周頌只覺心口劇跳得厲害,他甚至在出電梯的時候踉蹌了一下,險些跌倒,結實的雙腿此刻虛軟如泥。

她在家,她一定在家。

周頌從來沒有經歷過這麼漫長難熬的時間,從業商廣告回到她居住的大樓路途只有短短半個小時,對他而言卻彷佛過了幾百年之久。

他指尖冷得幾乎按不準樓層的對講機,按錯了好幾次,被不同的樓層住戶或無視或痛罵,他卻置若罔聞,思考能力變得異常遲鈍麻木無力,好像被隔離摒棄在整個世界之外……

直到正確的對講機傳來了一個陌生的女聲回復,不耐煩的告訴他,原本住在這里的鹿小姐把房子賣給她了,已經三個多月了。

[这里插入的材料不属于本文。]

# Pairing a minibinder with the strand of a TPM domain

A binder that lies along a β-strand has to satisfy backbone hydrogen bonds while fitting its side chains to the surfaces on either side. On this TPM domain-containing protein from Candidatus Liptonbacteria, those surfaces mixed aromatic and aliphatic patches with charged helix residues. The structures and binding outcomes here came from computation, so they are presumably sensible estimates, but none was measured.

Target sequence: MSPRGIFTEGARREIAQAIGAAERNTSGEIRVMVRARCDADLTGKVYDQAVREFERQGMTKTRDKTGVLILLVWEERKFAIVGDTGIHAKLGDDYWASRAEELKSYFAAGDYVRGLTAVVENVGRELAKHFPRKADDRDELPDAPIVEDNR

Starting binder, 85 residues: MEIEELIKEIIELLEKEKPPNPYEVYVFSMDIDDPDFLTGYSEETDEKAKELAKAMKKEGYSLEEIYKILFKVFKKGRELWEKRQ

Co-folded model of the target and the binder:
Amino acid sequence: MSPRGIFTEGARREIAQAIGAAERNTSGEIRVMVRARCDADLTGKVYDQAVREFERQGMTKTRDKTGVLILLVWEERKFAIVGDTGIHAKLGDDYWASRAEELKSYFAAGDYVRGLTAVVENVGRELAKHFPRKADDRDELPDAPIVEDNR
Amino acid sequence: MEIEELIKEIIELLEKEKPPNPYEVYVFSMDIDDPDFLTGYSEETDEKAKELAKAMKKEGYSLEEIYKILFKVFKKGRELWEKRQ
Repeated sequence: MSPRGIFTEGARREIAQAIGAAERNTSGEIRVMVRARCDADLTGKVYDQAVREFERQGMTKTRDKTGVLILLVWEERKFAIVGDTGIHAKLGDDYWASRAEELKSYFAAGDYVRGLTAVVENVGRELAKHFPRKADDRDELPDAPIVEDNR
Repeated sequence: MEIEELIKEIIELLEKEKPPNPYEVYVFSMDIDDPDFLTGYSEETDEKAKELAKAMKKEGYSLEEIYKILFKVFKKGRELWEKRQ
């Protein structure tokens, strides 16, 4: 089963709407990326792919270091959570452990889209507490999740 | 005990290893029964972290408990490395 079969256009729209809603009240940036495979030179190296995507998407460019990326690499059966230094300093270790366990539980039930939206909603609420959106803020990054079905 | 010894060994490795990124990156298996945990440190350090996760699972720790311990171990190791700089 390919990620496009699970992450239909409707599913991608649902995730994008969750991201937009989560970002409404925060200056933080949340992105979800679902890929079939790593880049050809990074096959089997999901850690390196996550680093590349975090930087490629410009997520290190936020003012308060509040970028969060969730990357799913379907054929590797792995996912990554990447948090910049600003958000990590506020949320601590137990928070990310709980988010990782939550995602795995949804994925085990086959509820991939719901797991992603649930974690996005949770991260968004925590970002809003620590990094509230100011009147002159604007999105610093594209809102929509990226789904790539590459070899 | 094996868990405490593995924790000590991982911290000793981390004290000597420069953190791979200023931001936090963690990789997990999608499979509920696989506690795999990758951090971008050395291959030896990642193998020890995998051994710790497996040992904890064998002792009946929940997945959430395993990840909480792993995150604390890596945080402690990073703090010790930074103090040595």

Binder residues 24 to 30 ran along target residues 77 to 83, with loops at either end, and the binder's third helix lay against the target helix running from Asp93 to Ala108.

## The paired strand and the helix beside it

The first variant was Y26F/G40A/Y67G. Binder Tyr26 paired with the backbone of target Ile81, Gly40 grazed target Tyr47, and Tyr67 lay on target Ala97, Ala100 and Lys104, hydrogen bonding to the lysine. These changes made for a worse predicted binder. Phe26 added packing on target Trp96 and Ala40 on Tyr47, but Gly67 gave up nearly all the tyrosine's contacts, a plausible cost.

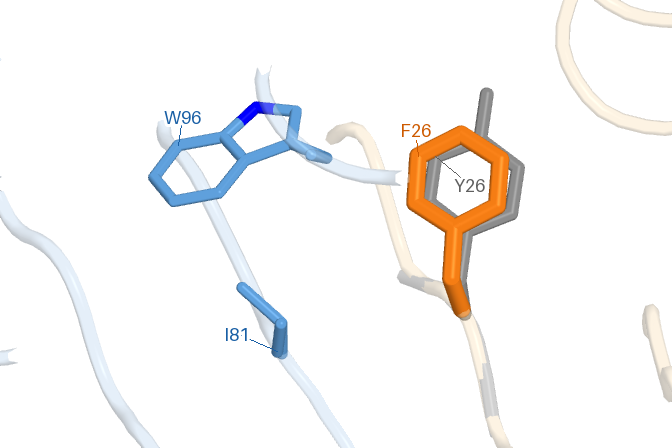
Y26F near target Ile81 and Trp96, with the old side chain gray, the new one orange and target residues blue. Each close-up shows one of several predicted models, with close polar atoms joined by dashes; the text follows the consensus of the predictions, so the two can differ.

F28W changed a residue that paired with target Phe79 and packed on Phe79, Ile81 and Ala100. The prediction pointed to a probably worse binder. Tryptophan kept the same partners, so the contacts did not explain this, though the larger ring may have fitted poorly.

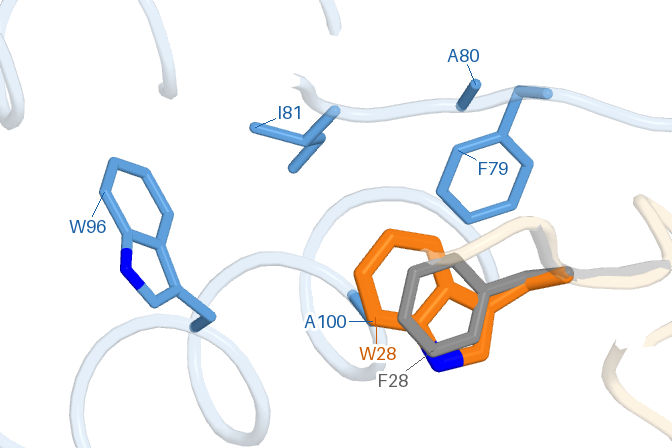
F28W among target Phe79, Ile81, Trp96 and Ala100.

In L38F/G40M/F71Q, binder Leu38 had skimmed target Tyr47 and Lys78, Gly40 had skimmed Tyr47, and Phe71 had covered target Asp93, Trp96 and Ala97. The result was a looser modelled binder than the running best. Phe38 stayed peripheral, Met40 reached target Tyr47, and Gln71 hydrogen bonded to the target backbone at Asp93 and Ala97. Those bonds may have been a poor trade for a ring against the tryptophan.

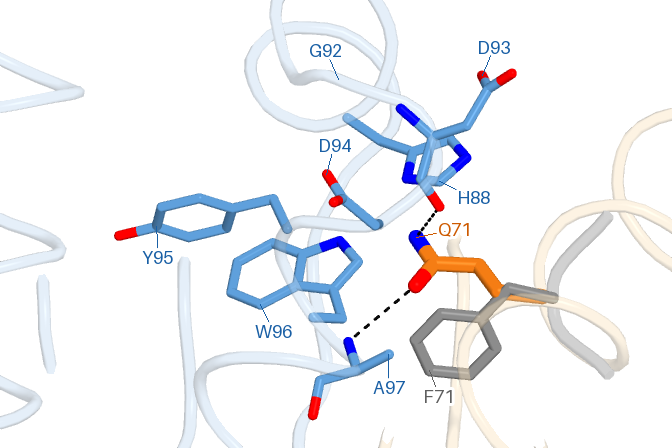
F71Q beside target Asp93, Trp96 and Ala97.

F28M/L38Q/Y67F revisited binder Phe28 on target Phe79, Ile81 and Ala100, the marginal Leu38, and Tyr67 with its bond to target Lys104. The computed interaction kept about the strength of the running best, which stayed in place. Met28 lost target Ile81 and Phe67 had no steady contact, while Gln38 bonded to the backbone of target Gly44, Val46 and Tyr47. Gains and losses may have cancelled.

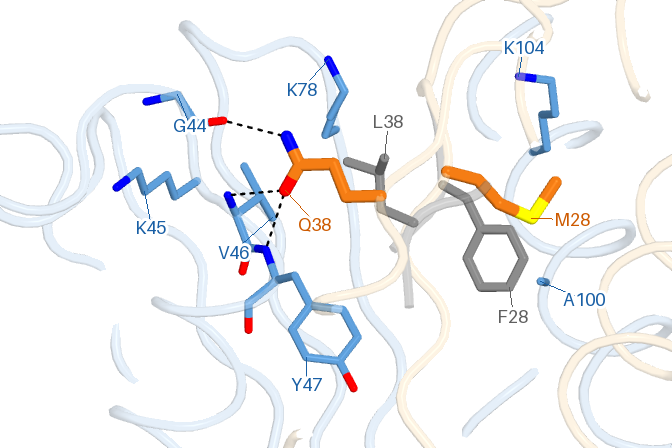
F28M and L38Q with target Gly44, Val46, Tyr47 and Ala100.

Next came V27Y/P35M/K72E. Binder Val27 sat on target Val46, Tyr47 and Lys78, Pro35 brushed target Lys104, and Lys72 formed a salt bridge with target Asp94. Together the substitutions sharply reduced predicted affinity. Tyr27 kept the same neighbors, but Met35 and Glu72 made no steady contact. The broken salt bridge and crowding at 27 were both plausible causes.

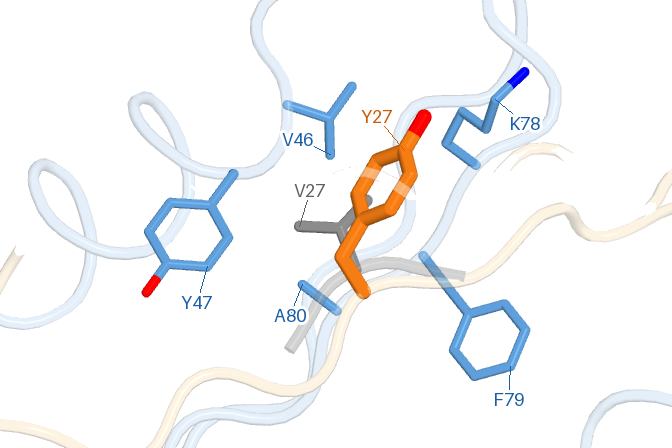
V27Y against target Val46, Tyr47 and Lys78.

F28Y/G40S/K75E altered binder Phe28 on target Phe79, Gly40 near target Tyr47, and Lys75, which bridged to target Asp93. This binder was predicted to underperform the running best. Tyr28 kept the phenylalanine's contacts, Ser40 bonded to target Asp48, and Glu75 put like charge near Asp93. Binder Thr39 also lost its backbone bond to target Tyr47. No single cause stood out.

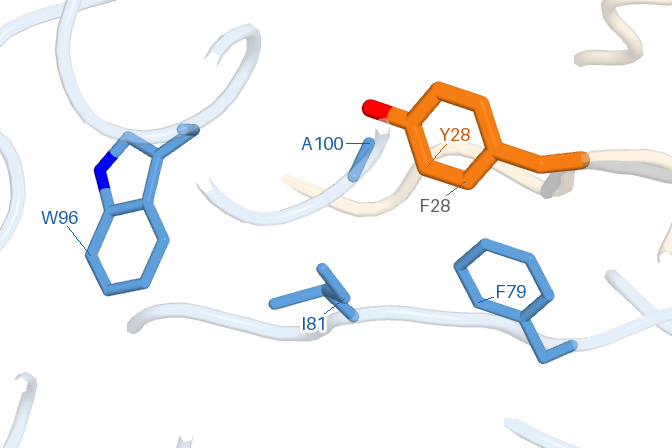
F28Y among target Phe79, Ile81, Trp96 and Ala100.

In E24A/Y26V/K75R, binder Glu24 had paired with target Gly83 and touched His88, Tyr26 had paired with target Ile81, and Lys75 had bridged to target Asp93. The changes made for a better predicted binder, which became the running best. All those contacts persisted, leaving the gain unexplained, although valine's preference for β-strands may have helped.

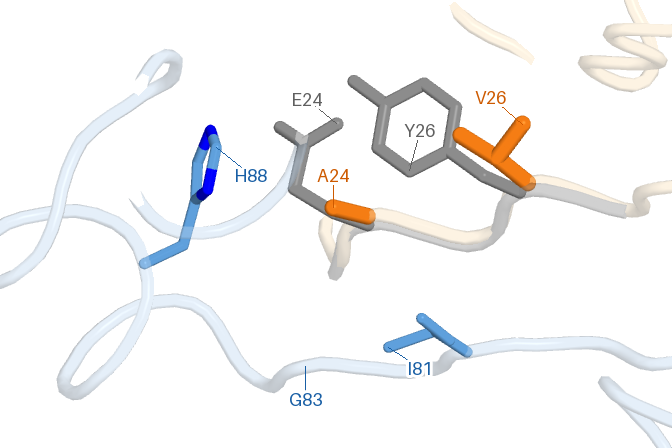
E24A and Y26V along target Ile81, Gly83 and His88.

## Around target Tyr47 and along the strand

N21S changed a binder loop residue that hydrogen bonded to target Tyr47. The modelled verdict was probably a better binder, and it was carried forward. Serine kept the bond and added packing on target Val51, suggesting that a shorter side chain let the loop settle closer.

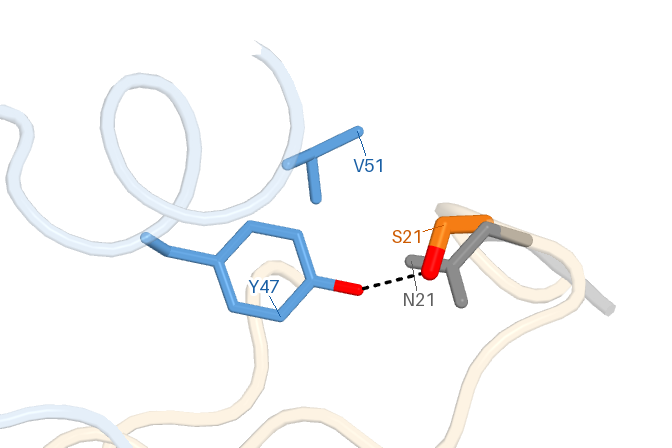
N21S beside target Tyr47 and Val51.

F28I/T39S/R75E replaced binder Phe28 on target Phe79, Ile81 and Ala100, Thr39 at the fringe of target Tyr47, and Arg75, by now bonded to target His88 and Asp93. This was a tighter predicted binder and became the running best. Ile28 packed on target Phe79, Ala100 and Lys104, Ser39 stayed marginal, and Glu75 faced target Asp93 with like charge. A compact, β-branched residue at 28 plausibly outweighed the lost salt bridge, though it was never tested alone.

——周頌強撐著的,那搖搖欲墜的最後一絲希望,剎那間在他眼前分崩離析破碎一空!

他的小嗚鳴……真的不見了……

鹿鳴抱著筆電,舒服閑閑地坐在前院寬大的藤椅內,抬眼望去,整片干淨的天空和蔚藍大海一覽無遺,海風吹來,和山風混合成了令人心曠神怡的滋味,她覺得自己簡直可以在這里坐一整天。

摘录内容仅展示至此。